REQUIRED ACTION
Output what the records say, word for word, with no images.

★ ★ ★ ★ ★ ★ ★

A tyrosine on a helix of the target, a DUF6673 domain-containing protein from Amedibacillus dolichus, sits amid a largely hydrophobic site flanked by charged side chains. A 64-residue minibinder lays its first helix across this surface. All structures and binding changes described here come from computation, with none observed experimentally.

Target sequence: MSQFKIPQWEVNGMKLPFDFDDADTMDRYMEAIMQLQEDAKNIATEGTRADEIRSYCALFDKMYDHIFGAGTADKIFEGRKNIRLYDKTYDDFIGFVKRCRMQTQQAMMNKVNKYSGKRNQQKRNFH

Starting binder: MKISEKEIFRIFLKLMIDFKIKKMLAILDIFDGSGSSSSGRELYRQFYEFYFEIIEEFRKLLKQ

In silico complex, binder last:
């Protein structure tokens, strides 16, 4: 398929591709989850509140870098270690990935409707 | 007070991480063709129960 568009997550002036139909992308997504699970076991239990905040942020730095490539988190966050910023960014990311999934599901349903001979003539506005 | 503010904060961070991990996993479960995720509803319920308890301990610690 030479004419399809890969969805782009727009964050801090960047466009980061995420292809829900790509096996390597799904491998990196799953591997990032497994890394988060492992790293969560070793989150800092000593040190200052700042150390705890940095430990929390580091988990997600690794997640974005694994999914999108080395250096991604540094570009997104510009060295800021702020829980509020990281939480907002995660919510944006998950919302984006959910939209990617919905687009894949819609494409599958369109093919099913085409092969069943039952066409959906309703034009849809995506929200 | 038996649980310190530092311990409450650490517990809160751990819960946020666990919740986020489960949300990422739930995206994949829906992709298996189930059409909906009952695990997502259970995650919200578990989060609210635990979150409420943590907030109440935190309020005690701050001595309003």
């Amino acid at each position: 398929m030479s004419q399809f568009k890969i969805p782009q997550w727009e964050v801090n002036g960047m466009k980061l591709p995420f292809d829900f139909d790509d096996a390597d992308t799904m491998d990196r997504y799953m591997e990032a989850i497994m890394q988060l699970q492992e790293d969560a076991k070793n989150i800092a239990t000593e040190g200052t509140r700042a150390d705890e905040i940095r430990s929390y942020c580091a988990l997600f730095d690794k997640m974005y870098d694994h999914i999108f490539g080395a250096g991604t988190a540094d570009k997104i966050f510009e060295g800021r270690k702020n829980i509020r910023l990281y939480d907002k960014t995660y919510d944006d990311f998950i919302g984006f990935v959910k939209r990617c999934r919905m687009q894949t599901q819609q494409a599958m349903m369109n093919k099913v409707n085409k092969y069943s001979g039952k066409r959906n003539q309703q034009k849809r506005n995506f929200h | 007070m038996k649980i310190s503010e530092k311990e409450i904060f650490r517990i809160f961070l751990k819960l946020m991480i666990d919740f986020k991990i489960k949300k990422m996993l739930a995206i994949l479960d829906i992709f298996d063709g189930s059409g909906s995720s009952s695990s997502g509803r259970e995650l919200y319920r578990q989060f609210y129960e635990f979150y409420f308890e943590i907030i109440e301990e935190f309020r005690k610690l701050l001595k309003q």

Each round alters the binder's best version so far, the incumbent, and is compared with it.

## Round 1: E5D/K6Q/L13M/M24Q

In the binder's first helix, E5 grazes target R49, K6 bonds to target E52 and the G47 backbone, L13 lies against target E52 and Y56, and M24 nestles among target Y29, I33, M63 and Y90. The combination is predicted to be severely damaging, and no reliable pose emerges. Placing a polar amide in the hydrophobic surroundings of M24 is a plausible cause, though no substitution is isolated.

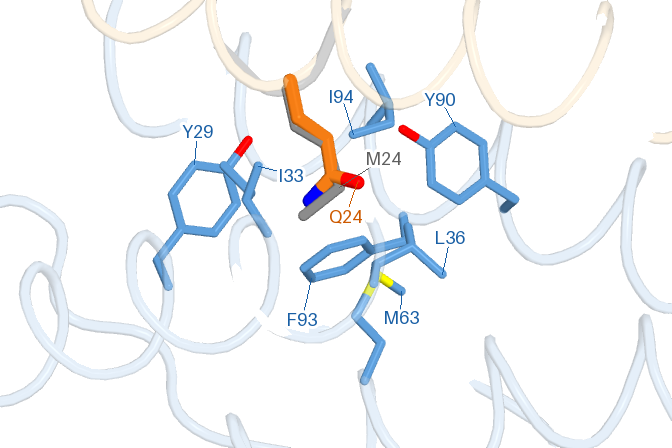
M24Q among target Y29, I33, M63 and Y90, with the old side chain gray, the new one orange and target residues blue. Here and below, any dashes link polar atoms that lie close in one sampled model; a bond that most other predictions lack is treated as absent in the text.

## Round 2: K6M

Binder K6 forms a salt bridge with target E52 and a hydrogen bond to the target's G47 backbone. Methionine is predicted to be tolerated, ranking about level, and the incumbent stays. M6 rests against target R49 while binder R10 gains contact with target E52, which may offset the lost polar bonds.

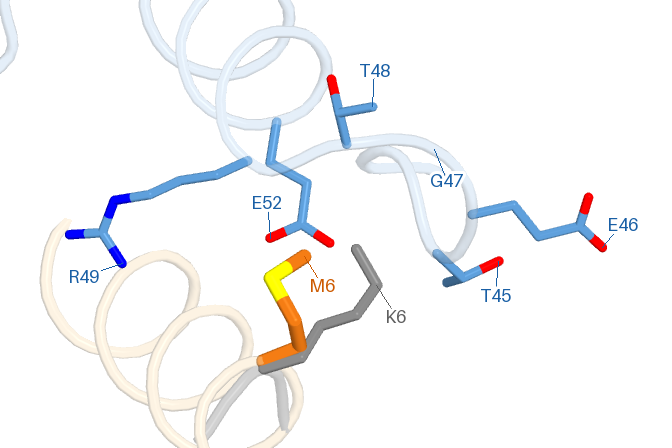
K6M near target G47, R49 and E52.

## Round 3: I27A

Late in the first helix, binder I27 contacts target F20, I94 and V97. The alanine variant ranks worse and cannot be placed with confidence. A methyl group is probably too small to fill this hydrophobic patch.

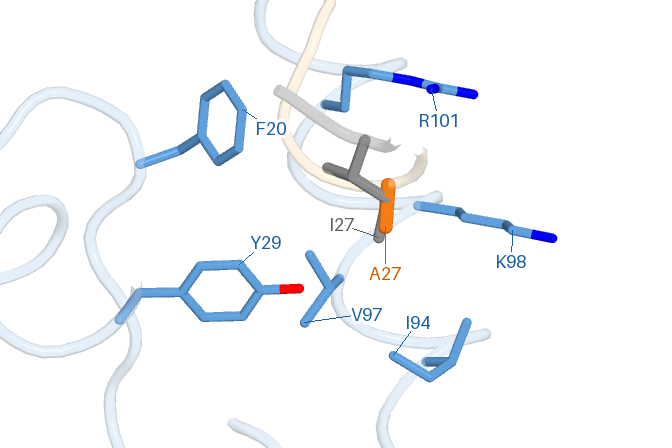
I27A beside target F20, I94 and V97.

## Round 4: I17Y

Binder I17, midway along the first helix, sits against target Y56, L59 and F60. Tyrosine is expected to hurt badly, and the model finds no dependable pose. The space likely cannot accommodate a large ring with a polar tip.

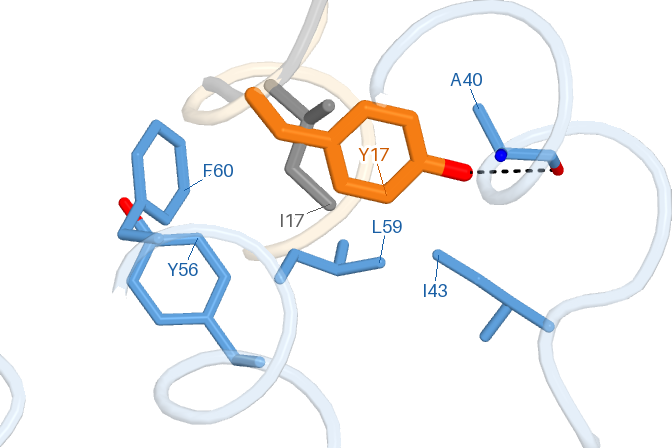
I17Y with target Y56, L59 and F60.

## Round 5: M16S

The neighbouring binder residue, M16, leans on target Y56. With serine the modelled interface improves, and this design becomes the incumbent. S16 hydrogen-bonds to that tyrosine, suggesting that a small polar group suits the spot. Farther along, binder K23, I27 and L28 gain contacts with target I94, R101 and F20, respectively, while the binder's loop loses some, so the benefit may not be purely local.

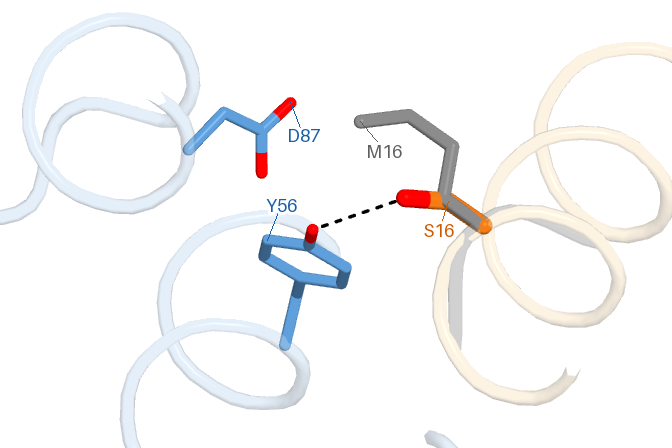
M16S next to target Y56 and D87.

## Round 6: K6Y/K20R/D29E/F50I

★ ★ ★ ★ ★ ★ ★

TASK OUTPUT
A tyrosine on a helix of the target, a DUF6673 domain-containing protein from Amedibacillus dolichus, sits amid a largely hydrophobic site flanked by charged side chains. A 64-residue minibinder lays its first helix across this surface. All structures and binding changes described here come from computation, with none observed experimentally.

Target sequence: MSQFKIPQWEVNGMKLPFDFDDADTMDRYMEAIMQLQEDAKNIATEGTRADEIRSYCALFDKMYDHIFGAGTADKIFEGRKNIRLYDKTYDDFIGFVKRCRMQTQQAMMNKVNKYSGKRNQQKRNFH

Starting binder: MKISEKEIFRIFLKLMIDFKIKKMLAILDIFDGSGSSSSGRELYRQFYEFYFEIIEEFRKLLKQ

In silico complex, binder last:
């Protein structure tokens, strides 16, 4: 398929591709989850509140870098270690990935409707 | 007070991480063709129960 568009997550002036139909992308997504699970076991239990905040942020730095490539988190966050910023960014990311999934599901349903001979003539506005 | 503010904060961070991990996993479960995720509803319920308890301990610690 030479004419399809890969969805782009727009964050801090960047466009980061995420292809829900790509096996390597799904491998990196799953591997990032497994890394988060492992790293969560070793989150800092000593040190200052700042150390705890940095430990929390580091988990997600690794997640974005694994999914999108080395250096991604540094570009997104510009060295800021702020829980509020990281939480907002995660919510944006998950919302984006959910939209990617919905687009894949819609494409599958369109093919099913085409092969069943039952066409959906309703034009849809995506929200 | 038996649980310190530092311990409450650490517990809160751990819960946020666990919740986020489960949300990422739930995206994949829906992709298996189930059409909906009952695990997502259970995650919200578990989060609210635990979150409420943590907030109440935190309020005690701050001595309003």
């Amino acid at each position: 398929m030479s004419q399809f568009k890969i969805p782009q997550w727009e964050v801090n002036g960047m466009k980061l591709p995420f292809d829900f139909d790509d096996a390597d992308t799904m491998d990196r997504y799953m591997e990032a989850i497994m890394q988060l699970q492992e790293d969560a076991k070793n989150i800092a239990t000593e040190g200052t509140r700042a150390d705890e905040i940095r430990s929390y942020c580091a988990l997600f730095d690794k997640m974005y870098d694994h999914i999108f490539g080395a250096g991604t988190a540094d570009k997104i966050f510009e060295g800021r270690k702020n829980i509020r910023l990281y939480d907002k960014t995660y919510d944006d990311f998950i919302g984006f990935v959910k939209r990617c999934r919905m687009q894949t599901q819609q494409a599958m349903m369109n093919k099913v409707n085409k092969y069943s001979g039952k066409r959906n003539q309703q034009k849809r506005n995506f929200h | 007070m038996k649980i310190s503010e530092k311990e409450i904060f650490r517990i809160f961070l751990k819960l946020m991480i666990d919740f986020k991990i489960k949300k990422m996993l739930a995206i994949l479960d829906i992709f298996d063709g189930s059409g909906s995720s009952s695990s997502g509803r259970e995650l919200y319920r578990q989060f609210y129960e635990f979150y409420f308890e943590i907030i109440e301990e935190f309020r005690k610690l701050l001595k309003q």

Each round alters the binder's best version so far, the incumbent, and is compared with it.

## Round 1: E5D/K6Q/L13M/M24Q

In the binder's first helix, E5 grazes target R49, K6 bonds to target E52 and the G47 backbone, L13 lies against target E52 and Y56, and M24 nestles among target Y29, I33, M63 and Y90. The combination is predicted to be severely damaging, and no reliable pose emerges. Placing a polar amide in the hydrophobic surroundings of M24 is a plausible cause, though no substitution is isolated.

M24Q among target Y29, I33, M63 and Y90, with the old side chain gray, the new one orange and target residues blue. Here and below, any dashes link polar atoms that lie close in one sampled model; a bond that most other predictions lack is treated as absent in the text.

## Round 2: K6M

Binder K6 forms a salt bridge with target E52 and a hydrogen bond to the target's G47 backbone. Methionine is predicted to be tolerated, ranking about level, and the incumbent stays. M6 rests against target R49 while binder R10 gains contact with target E52, which may offset the lost polar bonds.

K6M near target G47, R49 and E52.

## Round 3: I27A

Late in the first helix, binder I27 contacts target F20, I94 and V97. The alanine variant ranks worse and cannot be placed with confidence. A methyl group is probably too small to fill this hydrophobic patch.

I27A beside target F20, I94 and V97.

## Round 4: I17Y

Binder I17, midway along the first helix, sits against target Y56, L59 and F60. Tyrosine is expected to hurt badly, and the model finds no dependable pose. The space likely cannot accommodate a large ring with a polar tip.

I17Y with target Y56, L59 and F60.

## Round 5: M16S

The neighbouring binder residue, M16, leans on target Y56. With serine the modelled interface improves, and this design becomes the incumbent. S16 hydrogen-bonds to that tyrosine, suggesting that a small polar group suits the spot. Farther along, binder K23, I27 and L28 gain contacts with target I94, R101 and F20, respectively, while the binder's loop loses some, so the benefit may not be purely local.

M16S next to target Y56 and D87.

## Round 6: K6Y/K20R/D29E/F50I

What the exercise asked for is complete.